The pellets from the enzymatic cell wall disruption assay were re-suspended in 2 mL of PBS. The number of cells in the microalgae suspension was determined using a Neubauer counting chamber by direct observation on a bright-field Olympus CH30 microscope (Olympus, Center Valley, PA, USA) and images were acquired with an Olympus DP21 (Olympus) digital camera. The fluorochrome Calcofluor White (Sigma-Aldrich, St. Louis, Mo, USA) that binds to the cell wall28 was added to the same suspensions used for optical microscopy. Cells were observed with an epifluorescence microscope and images were captured with a Leica DFC-340FX (Leica, Wetzlar, Germany) camera system. When excited at λ = 488 nm, cells were identified as blue coloured. The fluorescence intensity, expressed as arbitrary units, was measured using the Image J software47.

Determination of protein content

The N content in lyophilised supernatants and residues from C. vulgaris suspension after control and Mix treatments was determined by the Kjeldahl method (984.13)48, assuming that no nitrogen from the media interfere with the assay. The crude protein was calculated as N × 6.25.

Pigment analysis

The content of chlorophyll a, chlorophyll b and total carotenoids in supernatants and residues from C. vulgaris suspension after control and Mix treatments was measured according to Hynstova et al.49, with slight modifications. For the pigment determination in the residue fraction, 4 mL of acetone was added to 40 mg of residue and incubated in the dark during 1 h at 45 °C and 200 rpm. After incubation, the samples were analysed using UV–Vis spectrophotometer (Ultrospec 3100 pro, Amersham Biosciences, Little Chalfont, UK) and the pigment content was calculated according to equations described by Hynstova et al.49. The supernatant fraction was red directly after treatment using UV–Vis spectrophotometer and the pigment content was calculated as defined above.

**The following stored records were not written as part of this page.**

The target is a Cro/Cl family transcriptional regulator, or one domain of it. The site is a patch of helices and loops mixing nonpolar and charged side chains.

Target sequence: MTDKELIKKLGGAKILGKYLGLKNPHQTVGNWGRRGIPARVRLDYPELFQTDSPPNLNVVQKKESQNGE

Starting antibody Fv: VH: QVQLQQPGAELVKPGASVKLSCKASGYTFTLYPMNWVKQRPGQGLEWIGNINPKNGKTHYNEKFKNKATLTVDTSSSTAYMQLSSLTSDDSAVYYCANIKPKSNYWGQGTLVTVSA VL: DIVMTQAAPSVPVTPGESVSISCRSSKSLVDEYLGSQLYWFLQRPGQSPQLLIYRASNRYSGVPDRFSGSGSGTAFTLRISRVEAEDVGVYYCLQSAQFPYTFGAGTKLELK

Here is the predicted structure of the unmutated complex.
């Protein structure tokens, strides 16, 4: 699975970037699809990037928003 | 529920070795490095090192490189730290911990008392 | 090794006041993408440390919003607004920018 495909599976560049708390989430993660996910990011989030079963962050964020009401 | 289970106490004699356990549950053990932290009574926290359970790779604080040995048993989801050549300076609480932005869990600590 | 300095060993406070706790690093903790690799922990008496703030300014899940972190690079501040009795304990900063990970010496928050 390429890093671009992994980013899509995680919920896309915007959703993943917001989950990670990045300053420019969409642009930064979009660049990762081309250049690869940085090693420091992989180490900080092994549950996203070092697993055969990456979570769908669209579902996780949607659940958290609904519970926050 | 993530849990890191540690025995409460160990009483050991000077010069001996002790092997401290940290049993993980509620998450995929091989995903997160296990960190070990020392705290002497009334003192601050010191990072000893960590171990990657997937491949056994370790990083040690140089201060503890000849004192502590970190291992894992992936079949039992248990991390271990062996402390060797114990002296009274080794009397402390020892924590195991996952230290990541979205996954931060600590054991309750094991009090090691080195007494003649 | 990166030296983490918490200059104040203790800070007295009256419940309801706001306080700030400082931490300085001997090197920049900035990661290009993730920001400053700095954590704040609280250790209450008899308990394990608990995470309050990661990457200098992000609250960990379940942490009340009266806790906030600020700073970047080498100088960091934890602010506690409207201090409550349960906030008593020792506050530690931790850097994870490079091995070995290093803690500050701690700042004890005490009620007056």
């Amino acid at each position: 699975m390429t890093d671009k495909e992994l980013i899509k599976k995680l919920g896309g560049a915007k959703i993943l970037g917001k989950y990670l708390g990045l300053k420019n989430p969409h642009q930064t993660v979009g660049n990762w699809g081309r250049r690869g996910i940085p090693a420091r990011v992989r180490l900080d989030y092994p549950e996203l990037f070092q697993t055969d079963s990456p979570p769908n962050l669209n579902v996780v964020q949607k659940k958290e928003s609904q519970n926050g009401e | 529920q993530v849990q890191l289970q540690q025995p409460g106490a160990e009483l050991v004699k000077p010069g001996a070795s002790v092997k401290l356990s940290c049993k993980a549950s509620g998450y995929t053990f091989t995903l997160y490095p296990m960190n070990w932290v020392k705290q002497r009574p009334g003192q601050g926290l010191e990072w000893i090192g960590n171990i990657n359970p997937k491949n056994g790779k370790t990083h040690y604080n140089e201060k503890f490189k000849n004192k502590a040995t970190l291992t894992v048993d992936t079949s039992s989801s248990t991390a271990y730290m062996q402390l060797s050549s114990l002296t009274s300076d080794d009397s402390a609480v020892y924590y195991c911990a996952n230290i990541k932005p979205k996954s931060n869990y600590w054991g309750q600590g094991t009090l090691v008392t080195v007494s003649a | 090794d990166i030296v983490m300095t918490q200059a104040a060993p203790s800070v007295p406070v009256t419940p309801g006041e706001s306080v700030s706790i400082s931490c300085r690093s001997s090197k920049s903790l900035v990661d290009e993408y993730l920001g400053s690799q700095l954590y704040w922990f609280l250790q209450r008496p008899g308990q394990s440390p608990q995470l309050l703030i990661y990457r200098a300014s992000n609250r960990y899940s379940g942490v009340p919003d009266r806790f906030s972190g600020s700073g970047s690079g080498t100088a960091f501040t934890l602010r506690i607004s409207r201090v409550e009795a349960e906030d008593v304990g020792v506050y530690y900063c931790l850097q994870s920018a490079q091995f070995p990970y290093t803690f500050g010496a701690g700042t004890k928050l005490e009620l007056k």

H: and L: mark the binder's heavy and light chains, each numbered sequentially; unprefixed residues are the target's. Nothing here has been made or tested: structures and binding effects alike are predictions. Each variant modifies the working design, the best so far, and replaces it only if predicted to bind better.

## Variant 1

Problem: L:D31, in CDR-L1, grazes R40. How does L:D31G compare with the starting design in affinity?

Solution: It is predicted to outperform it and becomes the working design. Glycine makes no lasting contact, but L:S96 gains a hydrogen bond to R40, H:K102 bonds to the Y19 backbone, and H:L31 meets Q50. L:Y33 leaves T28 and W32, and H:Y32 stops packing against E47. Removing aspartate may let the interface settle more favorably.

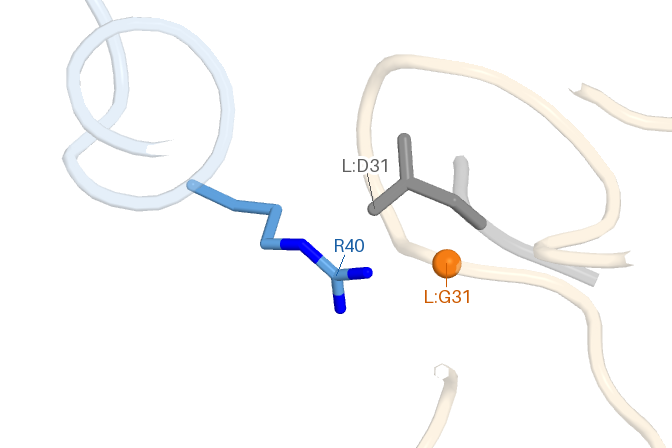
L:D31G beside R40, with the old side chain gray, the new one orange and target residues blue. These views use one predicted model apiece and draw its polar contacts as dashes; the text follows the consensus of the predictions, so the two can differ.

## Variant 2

Determination of fatty acid composition

Fatty acids from the lyophilised supernatants and pellets of C. vulgaris after control and Mix treatments were extracted based on the method of Folch et al.50, replacing chloroform:methanol (2:1, v/v) by dichloromethane:methanol (2:1, v/v), according to Carlson51. Fatty acids were esterified to methyl esters (FAME) by acid catalysis with acetylchloride-methanol solution (1.25 M Sigma-Aldrich, St. Louis, Mo, USA) at 80 °C for 60 min as described by Batista et al.52. The analysis of FAME was done using a gas chromatograph HP7890A (Hewlett-Packard) coupled with a flame ionization detector (GC-FID). The separation was performed in a SupelcowaxTM10 capillary column (30 m × 0.20 mm i.d., 0.20 μm film thickness; Supelco Inc., Bellefonte, PA) with helium as a carrier gas at a flow rate of 1.3 mL/min. The injector and detector temperatures were 250 and 280 °C, respectively. The oven temperature program was started at 150 °C and held for 11 min, then increased to 210 °C at a rate of 3 °C/min and maintained for 30 min. The identification of FAME was achieved by comparison with retention times of fatty acids standards (37 Component FAME mixture from Supelco Inc.). The quantification of total FAME was carried out using heneicosanoic acid (21:0) as internal standard. Each fatty acid was expressed as a percentage of the sum of identified fatty acids (% total fatty acids).

Statistical analysis

All experiments were conducted in triplicate, and the mean values are presented. The error bars on figures indicate the standard error. Data were checked for normality and analysed using the Generalised Linear Mixed (GLM) model test. p value lower than 0.05 was considered to be statistically significant. All statistical analyses were performed with SAS version 9.4 (SAS Institute Inc., Cary, NC, USA).